→ YOUR ASSIGNMENT
Which lines in the data below contain the word "laid"? Pull each of them out.

→ RECORDS TO USE
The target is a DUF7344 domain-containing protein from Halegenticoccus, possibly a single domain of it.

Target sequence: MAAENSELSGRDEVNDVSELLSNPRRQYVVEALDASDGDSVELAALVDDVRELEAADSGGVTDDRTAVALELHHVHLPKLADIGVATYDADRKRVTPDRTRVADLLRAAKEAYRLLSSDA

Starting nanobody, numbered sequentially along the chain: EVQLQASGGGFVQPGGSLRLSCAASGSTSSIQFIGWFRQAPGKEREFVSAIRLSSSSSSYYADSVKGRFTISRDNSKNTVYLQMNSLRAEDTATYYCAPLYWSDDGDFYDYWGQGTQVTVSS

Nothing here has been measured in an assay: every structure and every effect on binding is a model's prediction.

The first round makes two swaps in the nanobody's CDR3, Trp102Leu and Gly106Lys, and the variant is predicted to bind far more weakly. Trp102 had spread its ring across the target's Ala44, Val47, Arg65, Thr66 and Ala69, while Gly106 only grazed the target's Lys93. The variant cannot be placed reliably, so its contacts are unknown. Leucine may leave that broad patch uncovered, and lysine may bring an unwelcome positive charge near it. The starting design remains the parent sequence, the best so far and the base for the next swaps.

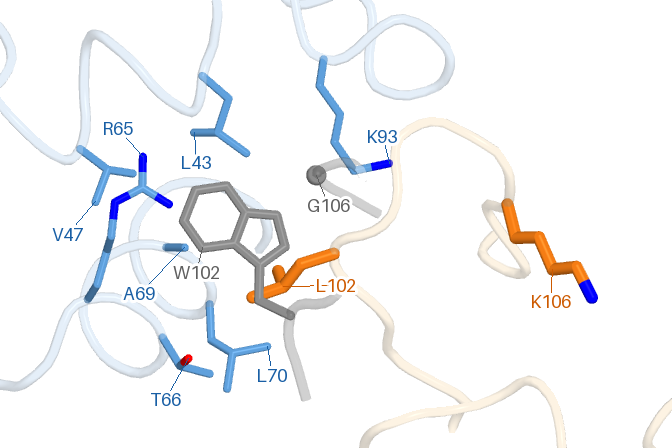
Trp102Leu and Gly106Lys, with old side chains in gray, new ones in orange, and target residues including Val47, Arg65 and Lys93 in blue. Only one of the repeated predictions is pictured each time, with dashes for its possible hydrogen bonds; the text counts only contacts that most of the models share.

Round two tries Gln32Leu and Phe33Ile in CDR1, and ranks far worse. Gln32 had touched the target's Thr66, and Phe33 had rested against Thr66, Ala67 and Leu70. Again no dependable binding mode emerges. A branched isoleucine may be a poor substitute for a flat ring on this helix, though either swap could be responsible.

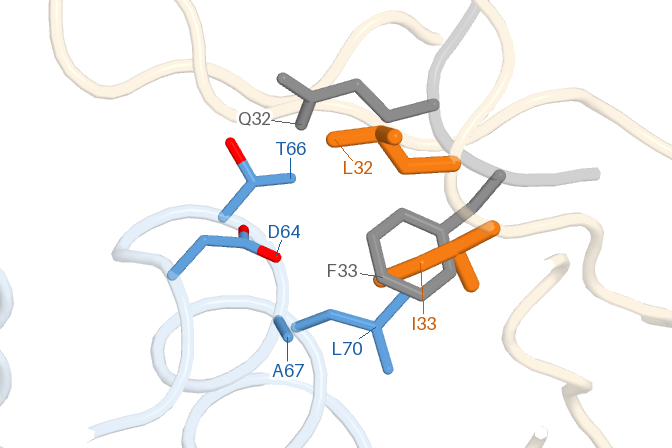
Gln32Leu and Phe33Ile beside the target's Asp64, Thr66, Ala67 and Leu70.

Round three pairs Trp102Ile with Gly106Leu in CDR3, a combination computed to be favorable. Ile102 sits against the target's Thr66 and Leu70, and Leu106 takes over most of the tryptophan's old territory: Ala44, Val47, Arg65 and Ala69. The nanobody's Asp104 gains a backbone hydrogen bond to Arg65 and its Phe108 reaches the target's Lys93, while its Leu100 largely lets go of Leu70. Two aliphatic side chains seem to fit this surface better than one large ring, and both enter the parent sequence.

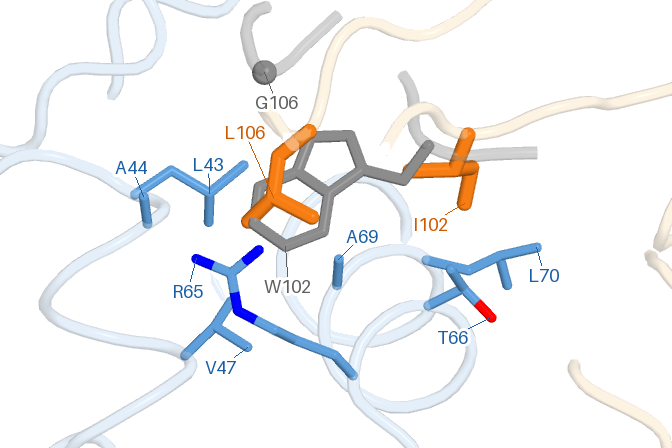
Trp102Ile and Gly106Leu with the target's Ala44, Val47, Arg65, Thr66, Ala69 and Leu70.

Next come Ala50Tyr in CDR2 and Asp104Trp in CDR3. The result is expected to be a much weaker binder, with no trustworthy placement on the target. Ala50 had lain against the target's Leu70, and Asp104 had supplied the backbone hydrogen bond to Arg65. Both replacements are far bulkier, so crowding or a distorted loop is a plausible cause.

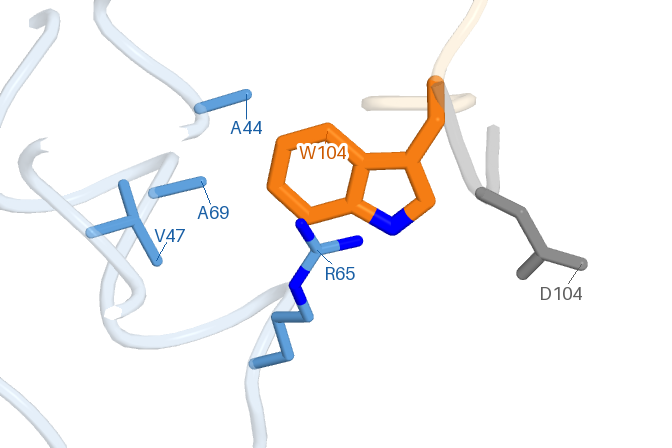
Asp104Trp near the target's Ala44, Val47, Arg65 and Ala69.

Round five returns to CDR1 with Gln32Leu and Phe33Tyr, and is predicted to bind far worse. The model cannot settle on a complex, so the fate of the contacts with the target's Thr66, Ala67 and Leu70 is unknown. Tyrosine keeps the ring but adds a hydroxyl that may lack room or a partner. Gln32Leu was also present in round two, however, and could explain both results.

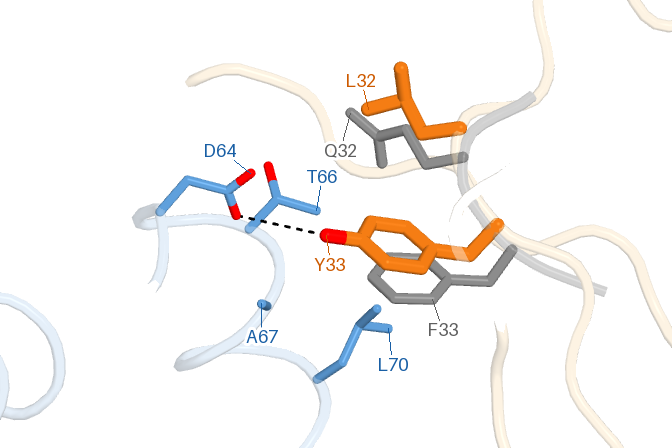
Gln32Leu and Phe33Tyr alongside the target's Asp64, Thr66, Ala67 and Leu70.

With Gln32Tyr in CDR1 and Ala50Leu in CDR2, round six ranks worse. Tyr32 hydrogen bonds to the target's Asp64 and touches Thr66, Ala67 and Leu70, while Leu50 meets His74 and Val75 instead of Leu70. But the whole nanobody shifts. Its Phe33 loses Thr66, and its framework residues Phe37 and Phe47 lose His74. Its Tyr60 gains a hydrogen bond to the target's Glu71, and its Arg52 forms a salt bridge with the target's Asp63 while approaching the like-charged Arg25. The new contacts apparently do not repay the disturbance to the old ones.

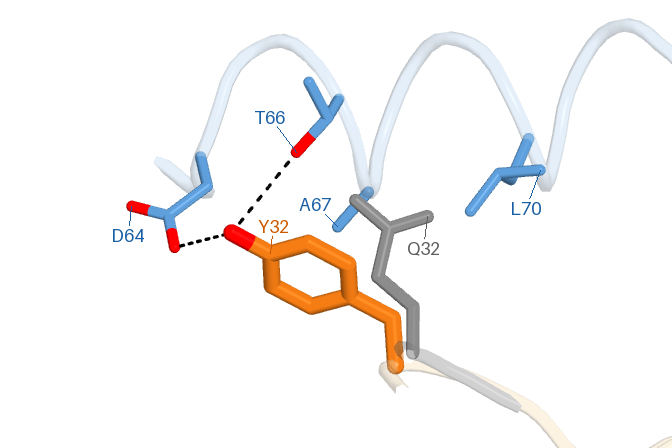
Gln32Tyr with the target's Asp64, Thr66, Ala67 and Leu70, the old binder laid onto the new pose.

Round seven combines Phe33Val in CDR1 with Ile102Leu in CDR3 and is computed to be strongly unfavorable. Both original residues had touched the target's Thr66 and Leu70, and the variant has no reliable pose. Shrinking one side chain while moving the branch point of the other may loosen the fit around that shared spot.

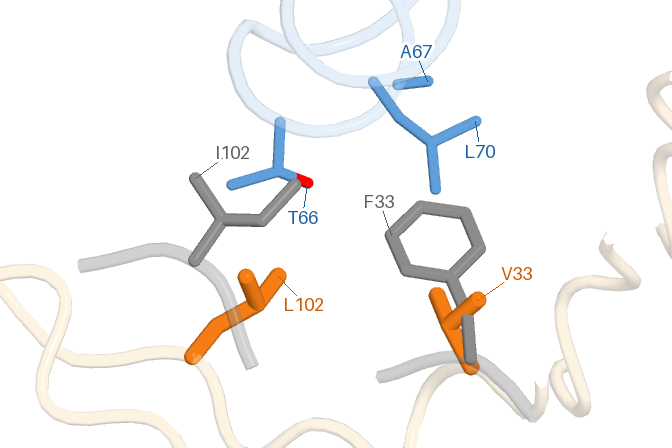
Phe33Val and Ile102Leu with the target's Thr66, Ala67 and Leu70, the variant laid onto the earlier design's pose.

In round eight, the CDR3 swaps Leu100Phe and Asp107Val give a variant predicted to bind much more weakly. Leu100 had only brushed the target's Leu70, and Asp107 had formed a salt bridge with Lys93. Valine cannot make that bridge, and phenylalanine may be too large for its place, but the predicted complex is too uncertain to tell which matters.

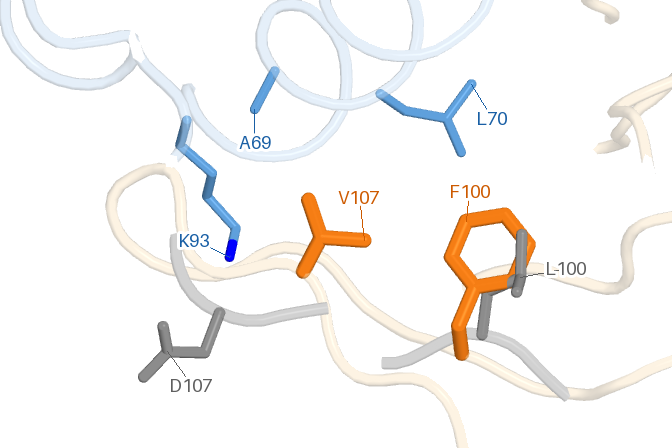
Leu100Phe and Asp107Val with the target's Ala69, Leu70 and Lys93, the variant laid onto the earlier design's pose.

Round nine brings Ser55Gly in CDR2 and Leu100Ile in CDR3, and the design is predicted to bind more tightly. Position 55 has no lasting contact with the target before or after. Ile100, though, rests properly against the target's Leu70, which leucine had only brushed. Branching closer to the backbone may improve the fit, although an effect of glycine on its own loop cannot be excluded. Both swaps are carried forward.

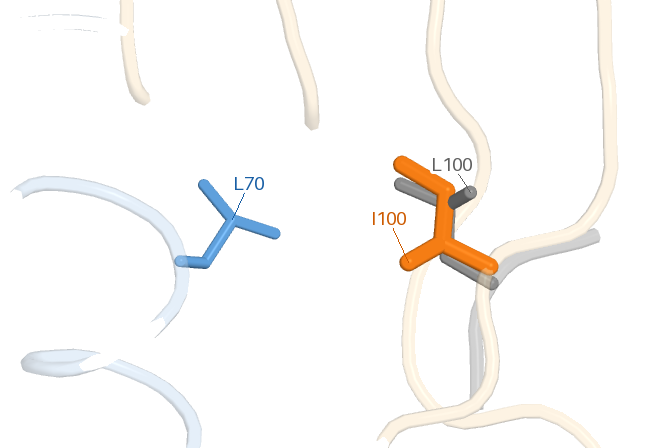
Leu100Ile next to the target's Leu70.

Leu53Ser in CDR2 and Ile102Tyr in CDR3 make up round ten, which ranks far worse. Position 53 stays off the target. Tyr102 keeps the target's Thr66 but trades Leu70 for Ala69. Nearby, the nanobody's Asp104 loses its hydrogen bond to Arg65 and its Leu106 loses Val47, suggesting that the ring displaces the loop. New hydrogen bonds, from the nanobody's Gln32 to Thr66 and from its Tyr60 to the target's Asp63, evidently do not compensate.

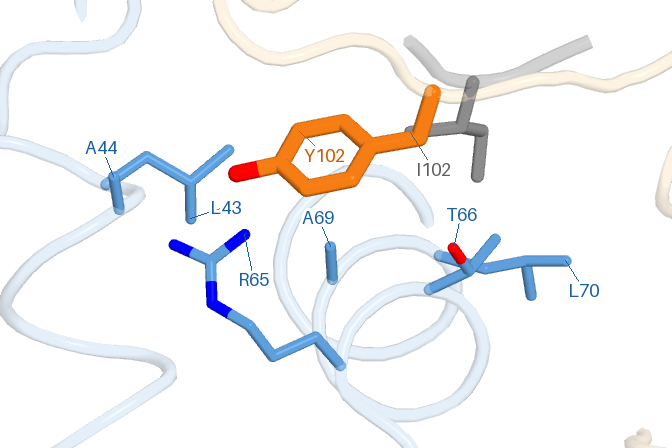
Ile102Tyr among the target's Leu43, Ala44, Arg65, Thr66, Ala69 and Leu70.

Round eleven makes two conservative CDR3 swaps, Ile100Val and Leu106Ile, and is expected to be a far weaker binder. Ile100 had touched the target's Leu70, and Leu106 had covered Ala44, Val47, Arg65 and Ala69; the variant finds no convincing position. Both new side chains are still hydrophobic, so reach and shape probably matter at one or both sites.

→ EXPECTED OUTPUT
Gln32Tyr with the target's Asp64, Thr66, Ala67 and Leu70, the old binder laid onto the new pose.
Phe33Val and Ile102Leu with the target's Thr66, Ala67 and Leu70, the variant laid onto the earlier design's pose.
Leu100Phe and Asp107Val with the target's Ala69, Leu70 and Lys93, the variant laid onto the earlier design's pose.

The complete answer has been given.